Verse seventy, on Individuality.

“Now let’s see what there is to see,” he said in a stronger voice as he broke out into the Liao sunlight. A blue speck brightened on his head’s-up display, and the BattleMech bumped forward as if it had been tapped on its right shoulder by a heavy hand.

“Mind if I tag along?”

David. Evan glanced out of the ferroglass shield at his right side, saw the Fa Shih battlesuit perched on his right shoulder-guard with magnetic locks sealing it to the ’Mech. “I guess I don’t have much choice,” he said, voice-activated mic picking up his words and broadcasting them on a secure band.
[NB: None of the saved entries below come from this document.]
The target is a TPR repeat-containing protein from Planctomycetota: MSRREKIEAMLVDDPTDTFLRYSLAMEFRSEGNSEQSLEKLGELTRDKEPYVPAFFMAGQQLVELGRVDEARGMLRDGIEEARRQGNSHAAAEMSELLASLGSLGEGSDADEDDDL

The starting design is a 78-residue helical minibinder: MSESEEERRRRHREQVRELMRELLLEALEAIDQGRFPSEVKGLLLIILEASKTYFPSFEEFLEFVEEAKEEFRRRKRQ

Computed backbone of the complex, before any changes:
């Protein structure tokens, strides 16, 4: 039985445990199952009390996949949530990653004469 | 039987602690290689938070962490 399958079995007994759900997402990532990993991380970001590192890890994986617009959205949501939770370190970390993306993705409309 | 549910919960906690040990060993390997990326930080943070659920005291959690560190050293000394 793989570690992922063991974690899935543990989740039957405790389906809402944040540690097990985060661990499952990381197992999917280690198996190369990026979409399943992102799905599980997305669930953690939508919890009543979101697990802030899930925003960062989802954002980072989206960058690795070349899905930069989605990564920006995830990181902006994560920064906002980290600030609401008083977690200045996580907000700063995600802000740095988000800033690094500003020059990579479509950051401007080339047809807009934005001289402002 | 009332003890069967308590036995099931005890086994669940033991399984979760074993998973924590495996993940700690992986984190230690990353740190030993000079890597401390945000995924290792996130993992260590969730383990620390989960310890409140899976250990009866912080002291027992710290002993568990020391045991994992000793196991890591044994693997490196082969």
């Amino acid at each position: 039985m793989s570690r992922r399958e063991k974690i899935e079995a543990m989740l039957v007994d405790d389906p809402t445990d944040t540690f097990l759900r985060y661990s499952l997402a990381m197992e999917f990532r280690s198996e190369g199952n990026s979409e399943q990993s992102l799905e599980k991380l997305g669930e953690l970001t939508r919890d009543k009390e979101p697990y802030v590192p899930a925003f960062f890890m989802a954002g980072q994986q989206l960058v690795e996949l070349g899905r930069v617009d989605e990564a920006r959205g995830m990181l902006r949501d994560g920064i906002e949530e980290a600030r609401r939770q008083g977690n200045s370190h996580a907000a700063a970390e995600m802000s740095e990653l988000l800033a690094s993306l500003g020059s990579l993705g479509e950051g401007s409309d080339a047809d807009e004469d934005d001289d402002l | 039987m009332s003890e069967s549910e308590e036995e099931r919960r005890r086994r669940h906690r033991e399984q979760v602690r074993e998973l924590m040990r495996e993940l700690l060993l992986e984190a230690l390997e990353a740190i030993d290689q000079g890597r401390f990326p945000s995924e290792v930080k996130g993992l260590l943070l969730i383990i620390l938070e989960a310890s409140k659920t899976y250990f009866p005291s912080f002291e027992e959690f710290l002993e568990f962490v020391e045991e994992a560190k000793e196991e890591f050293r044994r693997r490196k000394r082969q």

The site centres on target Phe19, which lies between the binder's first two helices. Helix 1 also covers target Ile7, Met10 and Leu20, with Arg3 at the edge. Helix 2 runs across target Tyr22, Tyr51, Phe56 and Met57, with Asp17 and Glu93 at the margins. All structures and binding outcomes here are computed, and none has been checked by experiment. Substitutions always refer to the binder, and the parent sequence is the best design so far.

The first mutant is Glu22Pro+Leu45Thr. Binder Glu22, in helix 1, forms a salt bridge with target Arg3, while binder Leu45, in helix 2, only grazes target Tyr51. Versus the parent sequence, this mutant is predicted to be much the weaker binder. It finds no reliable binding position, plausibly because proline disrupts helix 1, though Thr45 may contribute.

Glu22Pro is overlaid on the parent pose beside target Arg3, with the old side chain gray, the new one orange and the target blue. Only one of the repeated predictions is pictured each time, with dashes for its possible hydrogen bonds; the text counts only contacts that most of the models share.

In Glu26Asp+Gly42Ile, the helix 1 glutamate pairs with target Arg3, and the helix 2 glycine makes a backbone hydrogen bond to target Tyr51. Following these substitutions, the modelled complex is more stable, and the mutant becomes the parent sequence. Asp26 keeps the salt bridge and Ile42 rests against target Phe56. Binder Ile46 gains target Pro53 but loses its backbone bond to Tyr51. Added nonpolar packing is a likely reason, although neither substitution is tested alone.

He steered straight south, intending to take a run along the lower picket line. “Not unless I want to scrape you off with my hatchet.”

At least the infantryman glanced up at the four-ton hatchet. “That would not be cool. Especially since I was kind enough to give you a lift earlier. You’re just returning the favor.”

“So I am,” Evan said, remembering the breakneck pace at which David had pushed the hoverbike. He throttled into a run, pushing the Ti Ts’ang forward at better than ninety kilometers per hour. Metal-shod feet pounded the ground with earthshaking force.

Outside, David hunched down to strengthen his magnetic grip. “Can’t you smooth it out a bit?” he asked, voice vibrating.